Las casas de Colima eran grandes, amplias, altos sus muros, de teja de barro sus techos. O de terrado las más finas, con una segunda planta misteriosa si se les veía desde la calle. En sus adentros aconteció la vida, los días felices, las jornadas tristes, borbotearon los amores y los desencuentros, estuvo ahí la muerte a veces, ocurrió el parto comandado por antiguas comadronas, hadas del buen venir al mundo, cuando los niños nacían en la cama materna.

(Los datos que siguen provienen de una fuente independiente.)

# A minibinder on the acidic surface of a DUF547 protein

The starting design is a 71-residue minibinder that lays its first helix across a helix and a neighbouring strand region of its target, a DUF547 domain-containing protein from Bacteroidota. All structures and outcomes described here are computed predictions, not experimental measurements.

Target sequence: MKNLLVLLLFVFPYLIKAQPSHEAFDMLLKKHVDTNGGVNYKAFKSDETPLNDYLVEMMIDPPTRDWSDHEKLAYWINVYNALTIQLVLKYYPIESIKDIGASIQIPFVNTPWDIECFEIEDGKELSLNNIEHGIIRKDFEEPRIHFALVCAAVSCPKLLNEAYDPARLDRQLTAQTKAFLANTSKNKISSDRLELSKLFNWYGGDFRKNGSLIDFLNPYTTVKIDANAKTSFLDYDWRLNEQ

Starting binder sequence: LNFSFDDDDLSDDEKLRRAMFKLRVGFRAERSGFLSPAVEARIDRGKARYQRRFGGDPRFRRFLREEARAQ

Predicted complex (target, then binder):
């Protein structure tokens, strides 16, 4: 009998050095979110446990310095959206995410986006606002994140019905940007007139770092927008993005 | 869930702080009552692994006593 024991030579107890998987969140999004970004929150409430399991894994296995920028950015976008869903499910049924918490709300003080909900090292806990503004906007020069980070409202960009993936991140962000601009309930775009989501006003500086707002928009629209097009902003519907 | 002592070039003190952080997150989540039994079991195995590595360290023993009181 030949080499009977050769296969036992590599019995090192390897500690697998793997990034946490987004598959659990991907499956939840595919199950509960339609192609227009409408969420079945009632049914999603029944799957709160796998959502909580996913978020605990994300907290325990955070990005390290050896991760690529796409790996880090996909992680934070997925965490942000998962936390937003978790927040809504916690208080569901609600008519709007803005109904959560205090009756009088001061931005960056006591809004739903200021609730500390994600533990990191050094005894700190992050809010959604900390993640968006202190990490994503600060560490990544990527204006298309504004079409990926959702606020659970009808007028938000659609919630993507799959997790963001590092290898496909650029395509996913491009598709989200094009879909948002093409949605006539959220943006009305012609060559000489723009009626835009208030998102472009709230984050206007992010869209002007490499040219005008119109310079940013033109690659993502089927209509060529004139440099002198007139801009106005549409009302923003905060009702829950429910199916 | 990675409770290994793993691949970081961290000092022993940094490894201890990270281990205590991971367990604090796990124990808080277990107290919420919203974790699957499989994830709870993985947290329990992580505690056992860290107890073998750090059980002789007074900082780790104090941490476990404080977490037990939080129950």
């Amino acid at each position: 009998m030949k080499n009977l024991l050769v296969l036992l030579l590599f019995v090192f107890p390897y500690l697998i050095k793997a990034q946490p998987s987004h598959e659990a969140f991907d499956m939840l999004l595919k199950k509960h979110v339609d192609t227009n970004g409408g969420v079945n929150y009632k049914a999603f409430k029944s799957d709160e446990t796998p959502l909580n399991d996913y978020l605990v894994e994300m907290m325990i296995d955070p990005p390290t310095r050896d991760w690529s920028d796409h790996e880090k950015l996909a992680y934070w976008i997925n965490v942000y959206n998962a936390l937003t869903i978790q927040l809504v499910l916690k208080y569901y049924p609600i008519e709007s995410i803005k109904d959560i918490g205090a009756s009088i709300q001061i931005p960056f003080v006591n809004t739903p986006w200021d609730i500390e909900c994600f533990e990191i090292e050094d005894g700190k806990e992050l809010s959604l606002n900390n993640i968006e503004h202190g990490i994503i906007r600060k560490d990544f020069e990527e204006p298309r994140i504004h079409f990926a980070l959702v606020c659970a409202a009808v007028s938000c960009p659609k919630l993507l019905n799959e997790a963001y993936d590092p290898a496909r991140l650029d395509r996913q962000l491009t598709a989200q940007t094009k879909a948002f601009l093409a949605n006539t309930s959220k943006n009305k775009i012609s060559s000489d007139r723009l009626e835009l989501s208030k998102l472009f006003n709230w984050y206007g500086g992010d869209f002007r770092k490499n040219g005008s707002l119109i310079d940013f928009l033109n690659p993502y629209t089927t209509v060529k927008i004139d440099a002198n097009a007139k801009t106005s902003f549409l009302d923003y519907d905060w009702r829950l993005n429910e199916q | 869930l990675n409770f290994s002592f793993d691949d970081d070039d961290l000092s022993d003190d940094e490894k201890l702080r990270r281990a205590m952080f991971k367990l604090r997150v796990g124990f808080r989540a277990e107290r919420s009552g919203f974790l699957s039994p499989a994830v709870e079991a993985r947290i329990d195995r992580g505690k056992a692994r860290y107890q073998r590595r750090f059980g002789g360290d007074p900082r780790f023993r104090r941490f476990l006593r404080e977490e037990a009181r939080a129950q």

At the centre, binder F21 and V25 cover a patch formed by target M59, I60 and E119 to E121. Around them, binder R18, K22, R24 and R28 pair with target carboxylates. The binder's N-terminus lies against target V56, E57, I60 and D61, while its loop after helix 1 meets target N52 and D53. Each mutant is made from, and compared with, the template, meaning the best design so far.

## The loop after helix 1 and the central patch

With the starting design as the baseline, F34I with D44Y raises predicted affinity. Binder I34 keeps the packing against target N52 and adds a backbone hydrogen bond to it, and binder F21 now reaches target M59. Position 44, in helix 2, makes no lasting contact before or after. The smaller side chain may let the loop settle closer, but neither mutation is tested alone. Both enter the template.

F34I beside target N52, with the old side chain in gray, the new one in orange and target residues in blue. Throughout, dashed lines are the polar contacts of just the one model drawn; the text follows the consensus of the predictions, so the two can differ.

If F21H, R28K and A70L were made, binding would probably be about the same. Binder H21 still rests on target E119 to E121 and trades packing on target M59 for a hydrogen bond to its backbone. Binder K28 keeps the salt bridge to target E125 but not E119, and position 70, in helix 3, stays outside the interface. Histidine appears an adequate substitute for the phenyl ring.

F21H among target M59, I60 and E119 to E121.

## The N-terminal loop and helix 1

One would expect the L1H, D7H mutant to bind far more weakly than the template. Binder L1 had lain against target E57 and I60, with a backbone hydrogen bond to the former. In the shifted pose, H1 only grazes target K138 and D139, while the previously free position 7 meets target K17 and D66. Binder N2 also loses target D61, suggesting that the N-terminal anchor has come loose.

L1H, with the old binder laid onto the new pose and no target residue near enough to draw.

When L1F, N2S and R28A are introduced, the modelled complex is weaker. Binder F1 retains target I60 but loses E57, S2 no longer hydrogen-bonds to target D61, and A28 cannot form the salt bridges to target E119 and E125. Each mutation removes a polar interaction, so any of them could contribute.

Eran frescas, aunque días hubo cuando se les metían los demonios del verano inexorable, irreverente, burlón, arbitrario. El remedio era sentarse a la sombra portentosa de un mango, de un guayabo generoso, de un limonero compadecido, de un almendro bondadoso. Las mujeres aligeraban las temperaturas con abanicos de mano. Los niños se acercaban a ellas a hurtar migajas de ese viento bendito o se metían en calzones a las grandes pilas de agua a revivir.

-Ya que baje el sol, iremos a misa-, decían las madres devotas a los hijos que preferían jugar con los amigos, pero finalmente acudían al oficio religioso con la promesa de un soborno, una paleta de hielo en el jardín.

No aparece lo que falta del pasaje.